When she was 21 years old, Araújo began teaching at the BNC, transitioning in later years to ballet mistress. Other teaching opportunities occurred at the Béjart Ballet, Bolshoi Ballet, Maggio Musicale Fiorentino, Opéra National de Bordeaux, Paris Opera Ballet, The Royal Ballet, Royal Danish Ballet, Teatro dell'Opera di Roma, Teatro alla Scala, and Teatro di San Carlo. In September 2012, Araújo joined the English National Ballet, where she is the Associate Artistic Director.

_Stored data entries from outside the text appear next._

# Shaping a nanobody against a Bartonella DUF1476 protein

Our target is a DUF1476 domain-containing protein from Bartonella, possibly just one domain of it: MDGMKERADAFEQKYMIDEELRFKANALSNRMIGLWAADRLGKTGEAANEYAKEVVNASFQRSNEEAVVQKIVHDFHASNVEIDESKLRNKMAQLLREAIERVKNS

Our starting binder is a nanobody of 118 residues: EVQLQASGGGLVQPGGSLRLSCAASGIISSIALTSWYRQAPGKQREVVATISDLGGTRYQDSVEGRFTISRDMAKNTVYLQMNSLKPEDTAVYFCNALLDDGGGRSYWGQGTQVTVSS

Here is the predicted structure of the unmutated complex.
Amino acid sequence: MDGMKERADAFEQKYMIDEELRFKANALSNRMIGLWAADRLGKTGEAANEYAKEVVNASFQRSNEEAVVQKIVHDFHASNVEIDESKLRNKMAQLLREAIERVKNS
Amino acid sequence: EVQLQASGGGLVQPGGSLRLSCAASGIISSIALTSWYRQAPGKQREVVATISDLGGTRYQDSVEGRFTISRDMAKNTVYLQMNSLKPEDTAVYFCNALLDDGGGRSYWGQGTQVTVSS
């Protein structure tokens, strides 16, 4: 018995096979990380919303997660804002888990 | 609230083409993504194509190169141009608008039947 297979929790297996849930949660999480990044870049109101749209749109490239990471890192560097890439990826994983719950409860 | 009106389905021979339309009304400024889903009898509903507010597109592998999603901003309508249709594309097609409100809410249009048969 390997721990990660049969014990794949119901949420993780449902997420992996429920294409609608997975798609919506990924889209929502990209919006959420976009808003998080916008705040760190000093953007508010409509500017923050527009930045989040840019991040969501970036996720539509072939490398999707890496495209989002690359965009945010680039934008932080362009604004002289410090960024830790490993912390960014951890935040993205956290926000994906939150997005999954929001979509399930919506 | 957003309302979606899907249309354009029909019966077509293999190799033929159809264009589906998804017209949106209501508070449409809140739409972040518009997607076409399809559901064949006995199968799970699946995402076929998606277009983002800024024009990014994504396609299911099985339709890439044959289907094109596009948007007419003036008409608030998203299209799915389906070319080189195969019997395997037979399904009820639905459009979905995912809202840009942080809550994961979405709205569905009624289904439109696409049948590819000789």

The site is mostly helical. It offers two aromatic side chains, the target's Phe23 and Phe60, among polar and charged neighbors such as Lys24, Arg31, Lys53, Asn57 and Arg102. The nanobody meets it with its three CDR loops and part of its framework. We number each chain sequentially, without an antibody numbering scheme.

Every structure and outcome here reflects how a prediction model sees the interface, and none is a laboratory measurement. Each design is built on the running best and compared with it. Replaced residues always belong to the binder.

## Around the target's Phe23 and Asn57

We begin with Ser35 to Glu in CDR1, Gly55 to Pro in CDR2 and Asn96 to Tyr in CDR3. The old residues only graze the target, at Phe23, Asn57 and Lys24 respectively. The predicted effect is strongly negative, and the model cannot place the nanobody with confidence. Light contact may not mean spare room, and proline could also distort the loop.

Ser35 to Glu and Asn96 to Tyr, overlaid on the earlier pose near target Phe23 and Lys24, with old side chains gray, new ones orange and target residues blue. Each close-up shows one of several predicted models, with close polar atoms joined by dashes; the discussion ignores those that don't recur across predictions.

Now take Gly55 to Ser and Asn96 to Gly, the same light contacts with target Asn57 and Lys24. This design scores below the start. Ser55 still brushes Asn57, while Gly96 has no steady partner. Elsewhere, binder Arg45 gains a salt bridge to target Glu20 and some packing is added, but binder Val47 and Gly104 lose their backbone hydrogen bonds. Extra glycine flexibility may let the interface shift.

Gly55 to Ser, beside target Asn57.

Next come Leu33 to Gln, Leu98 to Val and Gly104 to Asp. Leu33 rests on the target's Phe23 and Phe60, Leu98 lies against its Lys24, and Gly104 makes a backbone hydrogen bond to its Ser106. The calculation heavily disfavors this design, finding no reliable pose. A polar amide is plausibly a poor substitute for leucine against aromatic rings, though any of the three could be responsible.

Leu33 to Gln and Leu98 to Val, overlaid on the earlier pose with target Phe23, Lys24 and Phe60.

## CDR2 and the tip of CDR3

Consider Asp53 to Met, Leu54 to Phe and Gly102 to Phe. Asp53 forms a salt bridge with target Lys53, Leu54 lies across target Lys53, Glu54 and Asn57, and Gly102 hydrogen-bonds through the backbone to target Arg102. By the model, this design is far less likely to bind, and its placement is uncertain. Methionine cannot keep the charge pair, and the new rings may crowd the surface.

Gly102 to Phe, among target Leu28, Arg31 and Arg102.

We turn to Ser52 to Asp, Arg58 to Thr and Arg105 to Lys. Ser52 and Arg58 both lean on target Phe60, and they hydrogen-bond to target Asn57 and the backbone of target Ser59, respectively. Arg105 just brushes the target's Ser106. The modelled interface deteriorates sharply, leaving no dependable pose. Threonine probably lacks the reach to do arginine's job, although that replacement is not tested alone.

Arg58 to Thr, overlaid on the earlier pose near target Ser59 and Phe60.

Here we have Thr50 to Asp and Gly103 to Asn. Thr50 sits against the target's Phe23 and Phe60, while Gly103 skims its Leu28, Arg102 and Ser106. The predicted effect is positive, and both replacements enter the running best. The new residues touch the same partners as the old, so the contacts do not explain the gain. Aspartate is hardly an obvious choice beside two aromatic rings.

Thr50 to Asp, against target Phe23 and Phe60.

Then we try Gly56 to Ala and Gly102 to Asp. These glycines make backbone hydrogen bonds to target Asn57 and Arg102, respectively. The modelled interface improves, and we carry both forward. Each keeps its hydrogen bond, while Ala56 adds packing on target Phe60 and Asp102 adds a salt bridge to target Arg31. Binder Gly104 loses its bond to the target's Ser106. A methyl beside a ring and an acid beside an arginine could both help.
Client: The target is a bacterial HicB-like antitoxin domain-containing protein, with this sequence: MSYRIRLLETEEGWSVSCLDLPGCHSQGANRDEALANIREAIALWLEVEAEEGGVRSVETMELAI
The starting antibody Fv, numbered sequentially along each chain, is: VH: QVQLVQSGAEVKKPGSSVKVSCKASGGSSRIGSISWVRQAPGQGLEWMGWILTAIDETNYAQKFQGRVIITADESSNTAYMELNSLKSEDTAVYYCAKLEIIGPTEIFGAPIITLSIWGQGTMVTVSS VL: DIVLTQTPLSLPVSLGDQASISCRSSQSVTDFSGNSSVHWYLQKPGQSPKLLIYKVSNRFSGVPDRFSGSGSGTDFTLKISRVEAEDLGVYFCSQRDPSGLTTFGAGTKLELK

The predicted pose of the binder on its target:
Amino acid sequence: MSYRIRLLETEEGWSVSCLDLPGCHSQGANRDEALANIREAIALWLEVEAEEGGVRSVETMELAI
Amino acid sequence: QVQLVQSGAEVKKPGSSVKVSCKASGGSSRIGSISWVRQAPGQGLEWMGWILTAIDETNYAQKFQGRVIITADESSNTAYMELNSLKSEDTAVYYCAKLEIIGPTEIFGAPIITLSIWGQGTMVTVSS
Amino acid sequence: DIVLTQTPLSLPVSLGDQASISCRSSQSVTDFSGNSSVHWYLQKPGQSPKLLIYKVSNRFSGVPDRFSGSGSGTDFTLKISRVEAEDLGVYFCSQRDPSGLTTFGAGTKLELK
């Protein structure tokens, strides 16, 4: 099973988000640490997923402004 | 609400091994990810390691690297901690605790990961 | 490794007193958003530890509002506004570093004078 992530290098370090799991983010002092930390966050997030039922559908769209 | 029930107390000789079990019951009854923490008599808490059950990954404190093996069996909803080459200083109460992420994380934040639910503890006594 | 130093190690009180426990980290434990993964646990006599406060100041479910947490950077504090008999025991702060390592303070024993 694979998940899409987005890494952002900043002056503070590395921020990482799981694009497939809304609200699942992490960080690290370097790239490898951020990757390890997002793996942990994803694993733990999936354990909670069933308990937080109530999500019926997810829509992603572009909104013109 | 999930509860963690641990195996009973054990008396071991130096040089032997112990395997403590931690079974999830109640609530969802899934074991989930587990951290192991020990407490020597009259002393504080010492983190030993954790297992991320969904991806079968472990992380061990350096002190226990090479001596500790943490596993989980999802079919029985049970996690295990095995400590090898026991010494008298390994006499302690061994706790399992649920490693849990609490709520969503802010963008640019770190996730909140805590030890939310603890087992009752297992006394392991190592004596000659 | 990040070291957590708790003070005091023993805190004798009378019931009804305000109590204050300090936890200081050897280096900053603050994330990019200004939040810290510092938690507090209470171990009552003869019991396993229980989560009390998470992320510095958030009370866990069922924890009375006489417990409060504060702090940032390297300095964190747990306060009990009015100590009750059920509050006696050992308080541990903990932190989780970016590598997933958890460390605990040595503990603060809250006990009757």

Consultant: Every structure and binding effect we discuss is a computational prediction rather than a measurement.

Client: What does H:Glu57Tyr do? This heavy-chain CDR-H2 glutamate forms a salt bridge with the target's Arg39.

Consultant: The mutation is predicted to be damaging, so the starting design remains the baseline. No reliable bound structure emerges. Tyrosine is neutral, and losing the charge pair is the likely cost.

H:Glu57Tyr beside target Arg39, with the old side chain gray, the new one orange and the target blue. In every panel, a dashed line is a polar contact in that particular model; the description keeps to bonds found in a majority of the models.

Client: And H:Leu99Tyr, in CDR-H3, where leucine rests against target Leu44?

Among Araújo's many Cuban honors are the Distinción Por la Cultura Nacional, Medalla Alejo Carpentier, Orden Félix Varela, Premio Annual del Gran Teatro de La Habana, Medalla Fernando Ortiz, Premio Nacional de Danza, Doctora Honoris Causa en Arte, and Member emeritus National Union of Writers and Artists of Cuba. Her international awards include the Gold Medal (Varna, 1965), Silver Medal (Moscow, 1969), and Gold star at the Champs Elysées Ballet Festival (Paris, 1970). She was honored with the Chevalier de la Légion d'Honneur by France in 2011.